▸ **WHAT TO PRODUCE**
Once the images are removed, repeat all of the entries exactly.

----------

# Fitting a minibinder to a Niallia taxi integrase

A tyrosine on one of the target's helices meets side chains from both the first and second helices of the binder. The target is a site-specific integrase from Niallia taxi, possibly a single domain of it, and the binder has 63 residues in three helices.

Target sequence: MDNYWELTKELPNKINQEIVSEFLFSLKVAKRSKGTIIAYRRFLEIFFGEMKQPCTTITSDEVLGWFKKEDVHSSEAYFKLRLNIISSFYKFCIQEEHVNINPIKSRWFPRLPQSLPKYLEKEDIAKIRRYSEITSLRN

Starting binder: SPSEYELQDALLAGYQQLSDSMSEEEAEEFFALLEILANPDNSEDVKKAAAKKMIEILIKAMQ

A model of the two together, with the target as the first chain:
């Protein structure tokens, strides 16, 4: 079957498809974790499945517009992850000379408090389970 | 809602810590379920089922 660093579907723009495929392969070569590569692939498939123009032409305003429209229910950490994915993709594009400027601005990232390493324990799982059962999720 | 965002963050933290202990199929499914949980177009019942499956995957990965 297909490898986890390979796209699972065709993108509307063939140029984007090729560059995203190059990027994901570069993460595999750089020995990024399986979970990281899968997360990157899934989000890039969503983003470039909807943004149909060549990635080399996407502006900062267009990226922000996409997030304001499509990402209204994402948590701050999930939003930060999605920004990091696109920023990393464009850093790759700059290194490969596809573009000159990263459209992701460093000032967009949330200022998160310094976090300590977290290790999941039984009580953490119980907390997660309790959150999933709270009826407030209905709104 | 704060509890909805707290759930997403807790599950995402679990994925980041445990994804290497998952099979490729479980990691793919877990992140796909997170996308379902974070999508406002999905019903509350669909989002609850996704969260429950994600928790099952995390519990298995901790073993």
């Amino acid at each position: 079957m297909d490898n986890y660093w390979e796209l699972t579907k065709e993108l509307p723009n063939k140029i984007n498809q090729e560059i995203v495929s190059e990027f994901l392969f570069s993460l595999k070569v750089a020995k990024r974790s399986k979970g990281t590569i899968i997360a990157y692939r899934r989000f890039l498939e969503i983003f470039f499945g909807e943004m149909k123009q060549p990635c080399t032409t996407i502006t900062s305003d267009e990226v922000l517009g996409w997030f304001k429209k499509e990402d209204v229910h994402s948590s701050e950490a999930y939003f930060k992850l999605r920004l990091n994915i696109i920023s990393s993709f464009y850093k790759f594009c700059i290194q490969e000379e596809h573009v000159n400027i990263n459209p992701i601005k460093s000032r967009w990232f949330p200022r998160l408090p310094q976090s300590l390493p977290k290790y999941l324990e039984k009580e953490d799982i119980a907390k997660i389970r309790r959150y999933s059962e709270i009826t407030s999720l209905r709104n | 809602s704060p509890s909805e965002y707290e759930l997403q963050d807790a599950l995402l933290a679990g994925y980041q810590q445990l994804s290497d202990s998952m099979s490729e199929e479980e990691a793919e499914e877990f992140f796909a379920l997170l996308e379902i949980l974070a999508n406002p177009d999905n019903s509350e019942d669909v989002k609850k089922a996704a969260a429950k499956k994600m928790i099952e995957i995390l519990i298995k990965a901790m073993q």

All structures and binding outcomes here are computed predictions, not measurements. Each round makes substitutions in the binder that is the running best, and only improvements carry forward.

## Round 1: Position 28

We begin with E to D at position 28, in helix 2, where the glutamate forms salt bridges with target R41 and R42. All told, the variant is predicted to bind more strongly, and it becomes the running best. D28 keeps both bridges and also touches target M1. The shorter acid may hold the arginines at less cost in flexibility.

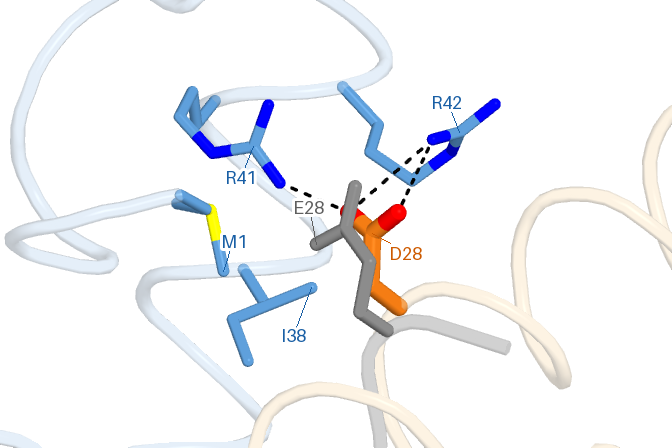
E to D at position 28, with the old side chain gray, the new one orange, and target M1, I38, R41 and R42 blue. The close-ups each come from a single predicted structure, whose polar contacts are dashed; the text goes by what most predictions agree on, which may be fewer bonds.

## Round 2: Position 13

----------

▸ **ANSWER**
# Fitting a minibinder to a Niallia taxi integrase

A tyrosine on one of the target's helices meets side chains from both the first and second helices of the binder. The target is a site-specific integrase from Niallia taxi, possibly a single domain of it, and the binder has 63 residues in three helices.

Target sequence: MDNYWELTKELPNKINQEIVSEFLFSLKVAKRSKGTIIAYRRFLEIFFGEMKQPCTTITSDEVLGWFKKEDVHSSEAYFKLRLNIISSFYKFCIQEEHVNINPIKSRWFPRLPQSLPKYLEKEDIAKIRRYSEITSLRN

Starting binder: SPSEYELQDALLAGYQQLSDSMSEEEAEEFFALLEILANPDNSEDVKKAAAKKMIEILIKAMQ

A model of the two together, with the target as the first chain:
């Protein structure tokens, strides 16, 4: 079957498809974790499945517009992850000379408090389970 | 809602810590379920089922 660093579907723009495929392969070569590569692939498939123009032409305003429209229910950490994915993709594009400027601005990232390493324990799982059962999720 | 965002963050933290202990199929499914949980177009019942499956995957990965 297909490898986890390979796209699972065709993108509307063939140029984007090729560059995203190059990027994901570069993460595999750089020995990024399986979970990281899968997360990157899934989000890039969503983003470039909807943004149909060549990635080399996407502006900062267009990226922000996409997030304001499509990402209204994402948590701050999930939003930060999605920004990091696109920023990393464009850093790759700059290194490969596809573009000159990263459209992701460093000032967009949330200022998160310094976090300590977290290790999941039984009580953490119980907390997660309790959150999933709270009826407030209905709104 | 704060509890909805707290759930997403807790599950995402679990994925980041445990994804290497998952099979490729479980990691793919877990992140796909997170996308379902974070999508406002999905019903509350669909989002609850996704969260429950994600928790099952995390519990298995901790073993």
């Amino acid at each position: 079957m297909d490898n986890y660093w390979e796209l699972t579907k065709e993108l509307p723009n063939k140029i984007n498809q090729e560059i995203v495929s190059e990027f994901l392969f570069s993460l595999k070569v750089a020995k990024r974790s399986k979970g990281t590569i899968i997360a990157y692939r899934r989000f890039l498939e969503i983003f470039f499945g909807e943004m149909k123009q060549p990635c080399t032409t996407i502006t900062s305003d267009e990226v922000l517009g996409w997030f304001k429209k499509e990402d209204v229910h994402s948590s701050e950490a999930y939003f930060k992850l999605r920004l990091n994915i696109i920023s990393s993709f464009y850093k790759f594009c700059i290194q490969e000379e596809h573009v000159n400027i990263n459209p992701i601005k460093s000032r967009w990232f949330p200022r998160l408090p310094q976090s300590l390493p977290k290790y999941l324990e039984k009580e953490d799982i119980a907390k997660i389970r309790r959150y999933s059962e709270i009826t407030s999720l209905r709104n | 809602s704060p509890s909805e965002y707290e759930l997403q963050d807790a599950l995402l933290a679990g994925y980041q810590q445990l994804s290497d202990s998952m099979s490729e199929e479980e990691a793919e499914e877990f992140f796909a379920l997170l996308e379902i949980l974070a999508n406002p177009d999905n019903s509350e019942d669909v989002k609850k089922a996704a969260a429950k499956k994600m928790i099952e995957i995390l519990i298995k990965a901790m073993q």

All structures and binding outcomes here are computed predictions, not measurements. Each round makes substitutions in the binder that is the running best, and only improvements carry forward.

## Round 1: Position 28

We begin with E to D at position 28, in helix 2, where the glutamate forms salt bridges with target R41 and R42. All told, the variant is predicted to bind more strongly, and it becomes the running best. D28 keeps both bridges and also touches target M1. The shorter acid may hold the arginines at less cost in flexibility.

E to D at position 28, with the old side chain gray, the new one orange, and target M1, I38, R41 and R42 blue. The close-ups each come from a single predicted structure, whose polar contacts are dashed; the text goes by what most predictions agree on, which may be fewer bonds.

## Round 2: Position 13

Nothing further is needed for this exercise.